[WHAT THE EXERCISE ASKS]
After repeating the line containing "Starting antibody Fv, numbered", stop; until then, repeat each line of the listing below exactly, starting with the first.

[MATERIAL TO PROCESS]
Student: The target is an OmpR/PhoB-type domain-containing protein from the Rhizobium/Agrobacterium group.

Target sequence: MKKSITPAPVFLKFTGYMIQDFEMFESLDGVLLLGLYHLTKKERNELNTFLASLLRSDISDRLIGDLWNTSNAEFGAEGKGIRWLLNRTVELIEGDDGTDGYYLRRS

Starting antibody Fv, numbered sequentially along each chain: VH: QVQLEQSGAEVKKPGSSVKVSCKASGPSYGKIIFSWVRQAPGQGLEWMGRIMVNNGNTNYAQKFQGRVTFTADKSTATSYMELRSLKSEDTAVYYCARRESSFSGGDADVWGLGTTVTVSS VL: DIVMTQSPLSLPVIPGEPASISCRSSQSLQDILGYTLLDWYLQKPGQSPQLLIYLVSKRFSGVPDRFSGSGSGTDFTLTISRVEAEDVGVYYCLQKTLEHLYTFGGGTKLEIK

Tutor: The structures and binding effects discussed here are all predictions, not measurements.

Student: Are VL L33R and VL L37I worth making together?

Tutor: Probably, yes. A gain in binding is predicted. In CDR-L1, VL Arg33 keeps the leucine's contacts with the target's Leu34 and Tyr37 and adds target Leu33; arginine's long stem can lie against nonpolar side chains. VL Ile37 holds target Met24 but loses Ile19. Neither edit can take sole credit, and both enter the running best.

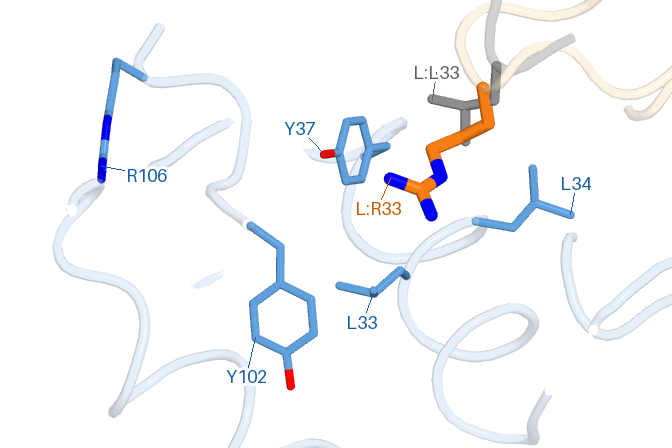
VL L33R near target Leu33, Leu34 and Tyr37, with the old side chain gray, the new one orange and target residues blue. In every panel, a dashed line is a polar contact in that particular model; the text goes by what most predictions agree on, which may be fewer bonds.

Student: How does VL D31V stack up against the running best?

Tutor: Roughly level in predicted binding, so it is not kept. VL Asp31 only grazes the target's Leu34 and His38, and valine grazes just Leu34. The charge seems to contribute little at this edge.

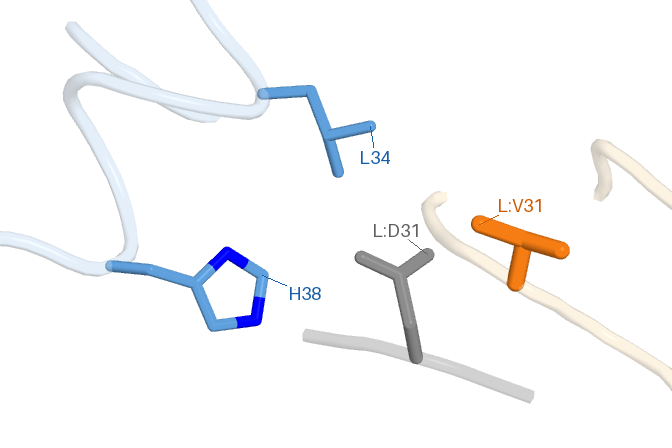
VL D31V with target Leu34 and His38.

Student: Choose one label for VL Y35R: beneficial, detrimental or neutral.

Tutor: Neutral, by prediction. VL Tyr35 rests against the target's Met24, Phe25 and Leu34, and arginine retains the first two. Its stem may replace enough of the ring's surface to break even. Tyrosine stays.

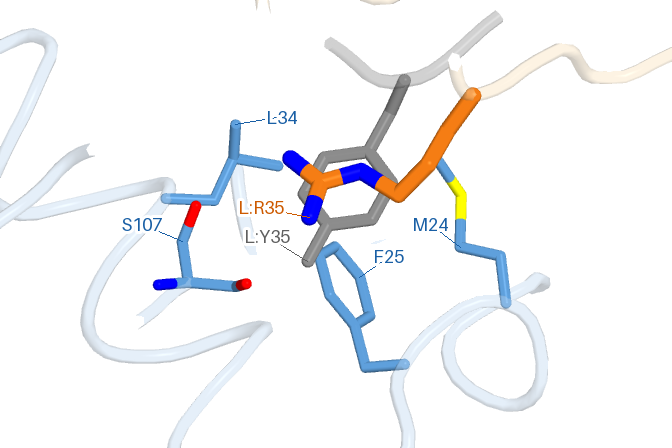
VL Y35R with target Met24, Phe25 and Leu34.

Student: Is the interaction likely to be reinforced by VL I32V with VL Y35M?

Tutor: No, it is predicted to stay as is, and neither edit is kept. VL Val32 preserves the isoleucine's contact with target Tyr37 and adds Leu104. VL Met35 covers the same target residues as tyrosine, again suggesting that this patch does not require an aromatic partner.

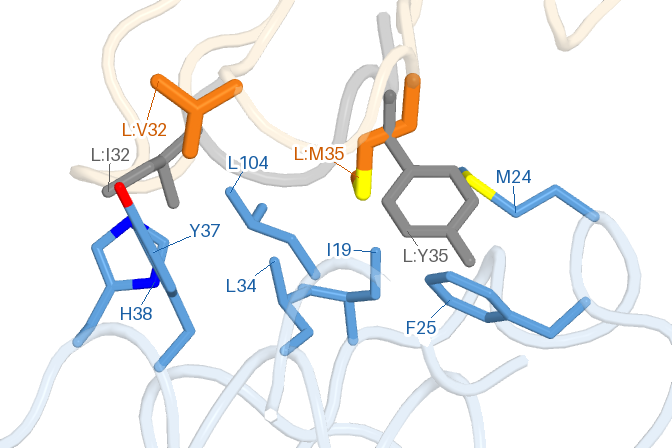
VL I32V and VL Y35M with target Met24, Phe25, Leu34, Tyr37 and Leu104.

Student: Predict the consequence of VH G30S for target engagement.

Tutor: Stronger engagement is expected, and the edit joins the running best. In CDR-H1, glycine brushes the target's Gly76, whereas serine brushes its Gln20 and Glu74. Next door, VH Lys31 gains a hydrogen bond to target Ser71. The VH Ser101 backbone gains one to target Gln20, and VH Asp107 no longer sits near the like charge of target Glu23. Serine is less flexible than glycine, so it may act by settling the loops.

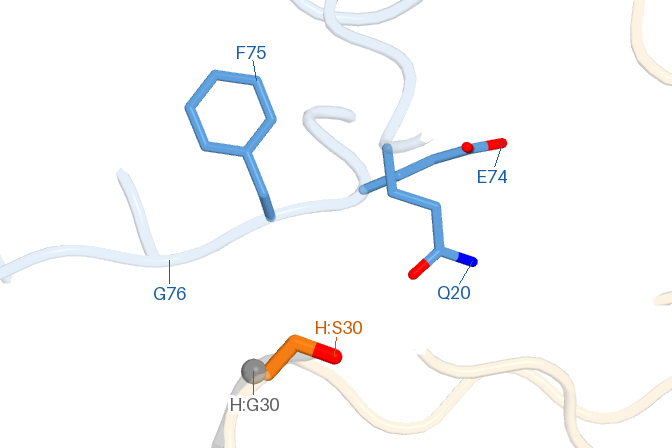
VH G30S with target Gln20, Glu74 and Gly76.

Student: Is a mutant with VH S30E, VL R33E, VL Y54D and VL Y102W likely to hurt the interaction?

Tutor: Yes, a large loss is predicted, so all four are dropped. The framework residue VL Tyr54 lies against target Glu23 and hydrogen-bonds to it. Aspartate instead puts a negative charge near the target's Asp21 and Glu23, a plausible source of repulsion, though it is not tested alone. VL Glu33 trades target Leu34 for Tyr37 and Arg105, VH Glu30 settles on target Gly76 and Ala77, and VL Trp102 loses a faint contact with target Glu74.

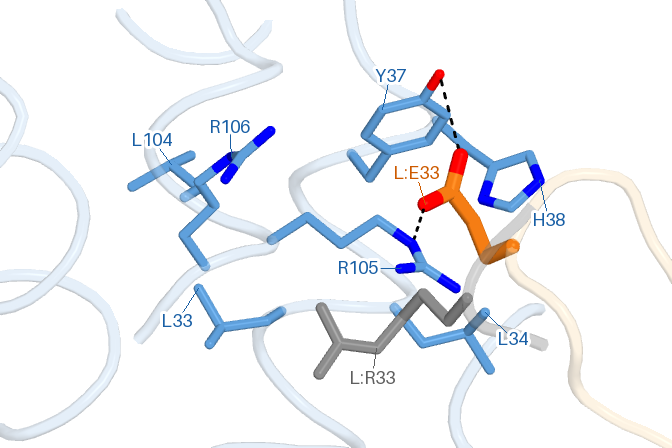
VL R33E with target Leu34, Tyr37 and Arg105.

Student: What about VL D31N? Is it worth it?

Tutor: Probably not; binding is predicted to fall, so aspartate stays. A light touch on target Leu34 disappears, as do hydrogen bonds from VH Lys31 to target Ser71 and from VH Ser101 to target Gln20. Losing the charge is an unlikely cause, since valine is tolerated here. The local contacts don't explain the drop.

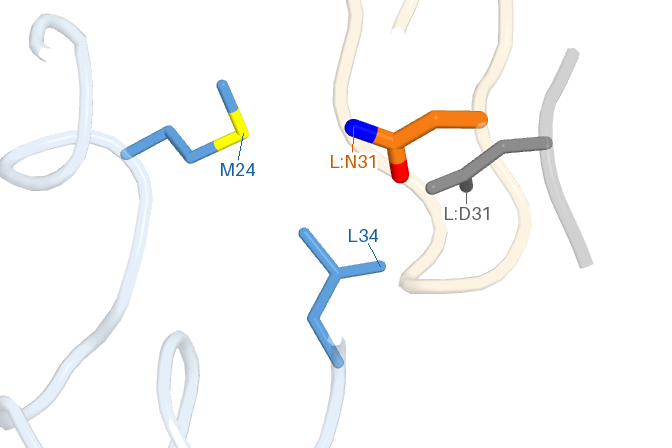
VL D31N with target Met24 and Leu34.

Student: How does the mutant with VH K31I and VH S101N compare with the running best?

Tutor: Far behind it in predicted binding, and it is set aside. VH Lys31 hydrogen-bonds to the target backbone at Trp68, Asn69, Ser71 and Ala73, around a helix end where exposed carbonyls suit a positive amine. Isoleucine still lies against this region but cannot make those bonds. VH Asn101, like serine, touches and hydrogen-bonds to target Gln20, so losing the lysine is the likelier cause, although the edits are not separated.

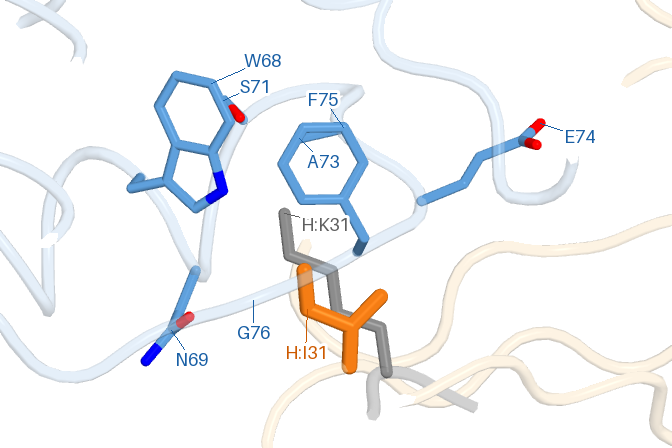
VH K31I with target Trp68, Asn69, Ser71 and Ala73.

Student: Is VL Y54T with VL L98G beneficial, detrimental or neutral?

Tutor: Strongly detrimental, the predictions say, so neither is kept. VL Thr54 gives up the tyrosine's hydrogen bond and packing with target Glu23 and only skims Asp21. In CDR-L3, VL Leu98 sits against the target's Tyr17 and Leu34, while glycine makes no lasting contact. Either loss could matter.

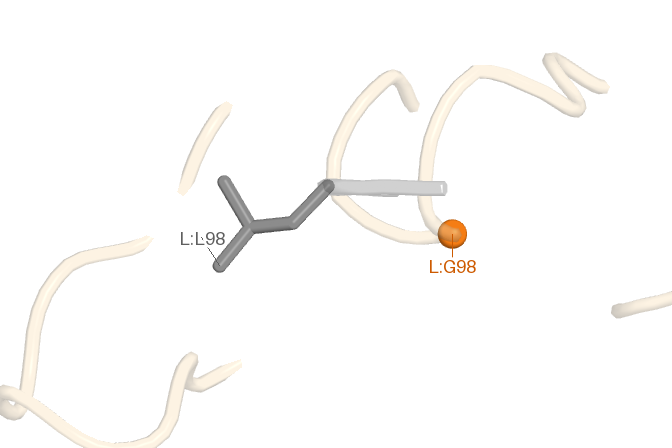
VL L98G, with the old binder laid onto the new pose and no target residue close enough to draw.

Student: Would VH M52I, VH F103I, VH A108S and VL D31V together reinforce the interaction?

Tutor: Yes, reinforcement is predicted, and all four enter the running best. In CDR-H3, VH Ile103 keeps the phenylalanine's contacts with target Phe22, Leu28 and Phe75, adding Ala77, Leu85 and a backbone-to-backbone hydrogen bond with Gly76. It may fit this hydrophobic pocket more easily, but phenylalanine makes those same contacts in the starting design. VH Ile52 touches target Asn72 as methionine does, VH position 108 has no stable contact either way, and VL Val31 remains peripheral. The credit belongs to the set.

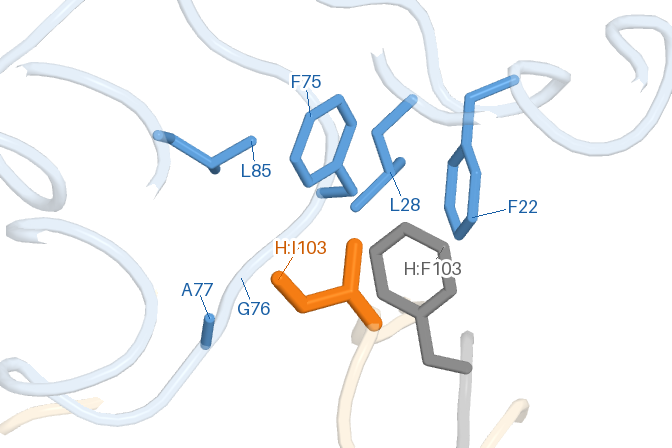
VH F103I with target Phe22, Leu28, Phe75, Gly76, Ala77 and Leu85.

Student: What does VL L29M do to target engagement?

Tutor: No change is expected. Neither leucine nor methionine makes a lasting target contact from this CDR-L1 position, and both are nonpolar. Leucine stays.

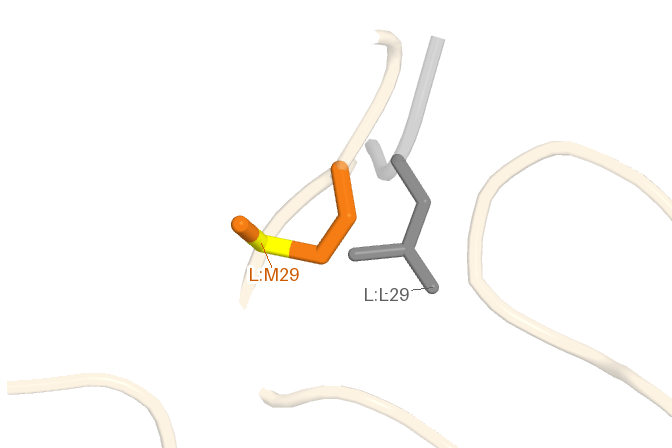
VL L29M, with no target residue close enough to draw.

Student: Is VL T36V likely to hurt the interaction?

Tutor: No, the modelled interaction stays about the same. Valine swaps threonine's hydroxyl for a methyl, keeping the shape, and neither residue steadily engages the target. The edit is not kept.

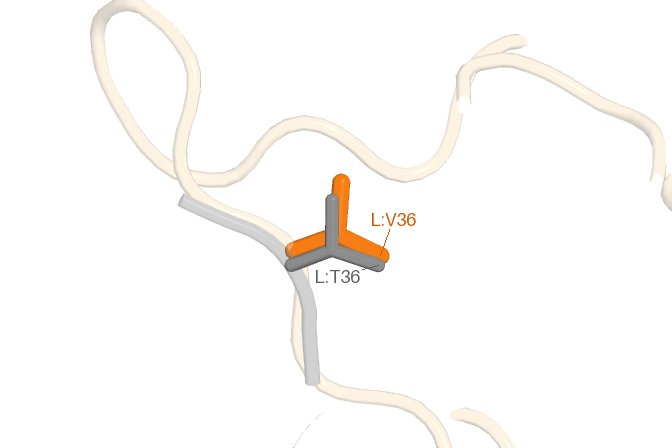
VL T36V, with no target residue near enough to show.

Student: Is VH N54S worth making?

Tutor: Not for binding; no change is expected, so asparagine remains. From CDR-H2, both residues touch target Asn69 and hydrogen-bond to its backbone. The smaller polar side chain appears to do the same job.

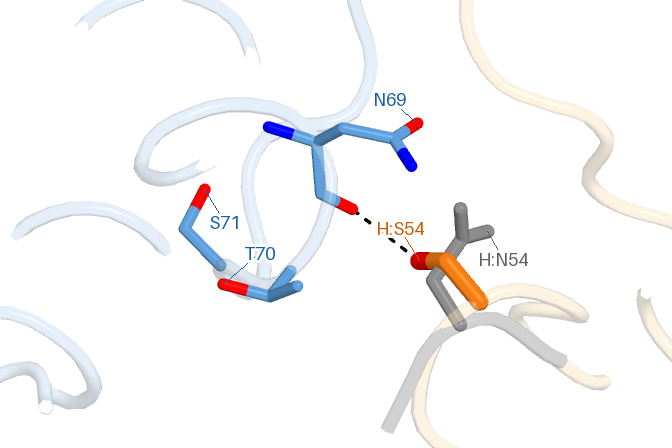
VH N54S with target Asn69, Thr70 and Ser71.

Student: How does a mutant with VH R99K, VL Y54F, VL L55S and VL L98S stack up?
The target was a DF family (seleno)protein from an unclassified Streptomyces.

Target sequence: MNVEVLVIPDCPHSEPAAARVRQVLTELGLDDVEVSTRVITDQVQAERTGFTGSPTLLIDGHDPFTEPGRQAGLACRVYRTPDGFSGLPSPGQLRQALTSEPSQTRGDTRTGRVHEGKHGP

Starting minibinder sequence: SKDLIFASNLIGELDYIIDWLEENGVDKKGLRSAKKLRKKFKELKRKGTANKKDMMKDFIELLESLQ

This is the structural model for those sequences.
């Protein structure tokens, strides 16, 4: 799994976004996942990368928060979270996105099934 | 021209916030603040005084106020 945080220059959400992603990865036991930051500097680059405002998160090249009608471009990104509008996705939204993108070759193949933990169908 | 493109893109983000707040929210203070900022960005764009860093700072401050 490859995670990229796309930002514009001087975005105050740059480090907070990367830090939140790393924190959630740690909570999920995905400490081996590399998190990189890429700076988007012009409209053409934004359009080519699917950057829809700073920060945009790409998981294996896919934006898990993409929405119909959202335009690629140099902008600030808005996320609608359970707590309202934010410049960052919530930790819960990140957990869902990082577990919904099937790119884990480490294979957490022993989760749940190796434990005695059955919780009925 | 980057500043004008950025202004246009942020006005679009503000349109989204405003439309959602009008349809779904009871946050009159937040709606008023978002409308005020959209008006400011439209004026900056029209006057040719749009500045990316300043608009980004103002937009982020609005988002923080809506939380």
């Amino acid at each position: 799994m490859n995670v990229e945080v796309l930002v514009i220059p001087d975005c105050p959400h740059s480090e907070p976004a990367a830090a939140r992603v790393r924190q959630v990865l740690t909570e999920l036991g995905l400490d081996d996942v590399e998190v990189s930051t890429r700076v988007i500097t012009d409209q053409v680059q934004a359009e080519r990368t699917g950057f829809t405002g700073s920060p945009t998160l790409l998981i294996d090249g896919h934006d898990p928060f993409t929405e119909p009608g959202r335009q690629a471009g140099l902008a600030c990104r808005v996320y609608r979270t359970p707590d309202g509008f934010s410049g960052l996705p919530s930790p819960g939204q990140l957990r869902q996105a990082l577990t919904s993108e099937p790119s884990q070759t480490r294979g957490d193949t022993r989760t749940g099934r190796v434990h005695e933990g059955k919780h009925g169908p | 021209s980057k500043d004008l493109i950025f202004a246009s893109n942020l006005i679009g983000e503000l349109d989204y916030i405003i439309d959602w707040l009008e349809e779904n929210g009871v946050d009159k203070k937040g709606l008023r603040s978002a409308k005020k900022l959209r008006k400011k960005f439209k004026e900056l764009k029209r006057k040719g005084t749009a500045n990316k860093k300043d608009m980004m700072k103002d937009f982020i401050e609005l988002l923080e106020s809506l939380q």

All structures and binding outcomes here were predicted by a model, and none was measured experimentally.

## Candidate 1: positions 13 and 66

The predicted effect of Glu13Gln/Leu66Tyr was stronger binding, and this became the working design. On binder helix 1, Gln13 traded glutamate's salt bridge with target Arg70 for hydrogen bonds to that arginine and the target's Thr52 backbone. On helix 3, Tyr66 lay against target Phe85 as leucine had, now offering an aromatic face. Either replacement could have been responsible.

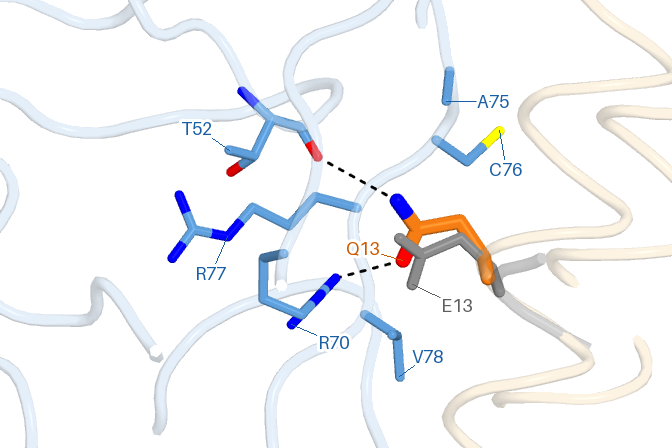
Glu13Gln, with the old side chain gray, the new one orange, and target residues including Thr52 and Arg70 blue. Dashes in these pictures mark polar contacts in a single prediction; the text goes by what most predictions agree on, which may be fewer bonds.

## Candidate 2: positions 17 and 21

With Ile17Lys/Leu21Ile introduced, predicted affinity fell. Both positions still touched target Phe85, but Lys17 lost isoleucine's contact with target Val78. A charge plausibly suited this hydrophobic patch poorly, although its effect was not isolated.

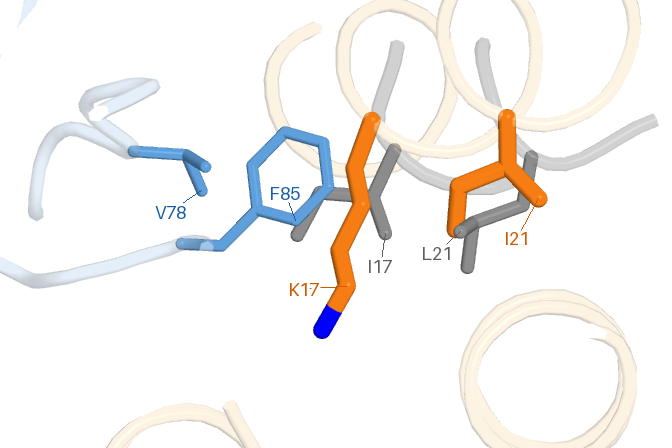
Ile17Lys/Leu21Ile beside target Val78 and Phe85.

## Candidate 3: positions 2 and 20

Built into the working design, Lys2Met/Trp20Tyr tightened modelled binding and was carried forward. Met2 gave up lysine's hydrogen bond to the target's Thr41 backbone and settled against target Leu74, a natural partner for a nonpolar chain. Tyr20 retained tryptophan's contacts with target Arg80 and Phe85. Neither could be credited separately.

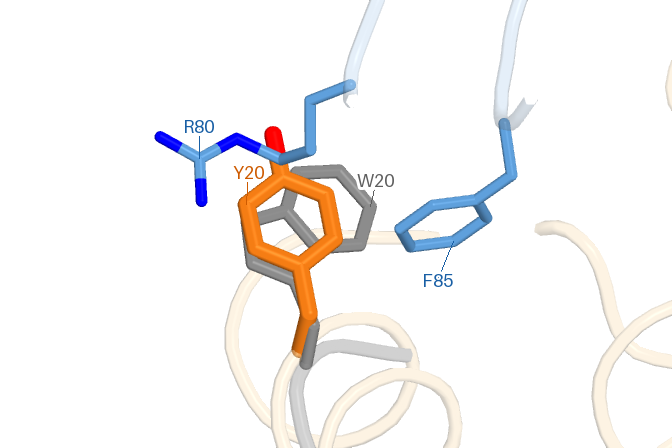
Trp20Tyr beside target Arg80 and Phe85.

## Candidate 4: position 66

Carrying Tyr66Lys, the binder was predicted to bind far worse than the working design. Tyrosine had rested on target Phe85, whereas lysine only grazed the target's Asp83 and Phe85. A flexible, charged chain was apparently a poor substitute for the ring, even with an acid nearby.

[SOLUTION TO THIS PROBLEM]
Student: The target is an OmpR/PhoB-type domain-containing protein from the Rhizobium/Agrobacterium group.

Target sequence: MKKSITPAPVFLKFTGYMIQDFEMFESLDGVLLLGLYHLTKKERNELNTFLASLLRSDISDRLIGDLWNTSNAEFGAEGKGIRWLLNRTVELIEGDDGTDGYYLRRS

Starting antibody Fv, numbered sequentially along each chain: VH: QVQLEQSGAEVKKPGSSVKVSCKASGPSYGKIIFSWVRQAPGQGLEWMGRIMVNNGNTNYAQKFQGRVTFTADKSTATSYMELRSLKSEDTAVYYCARRESSFSGGDADVWGLGTTVTVSS VL: DIVMTQSPLSLPVIPGEPASISCRSSQSLQDILGYTLLDWYLQKPGQSPQLLIYLVSKRFSGVPDRFSGSGSGTDFTLTISRVEAEDVGVYYCLQKTLEHLYTFGGGTKLEIK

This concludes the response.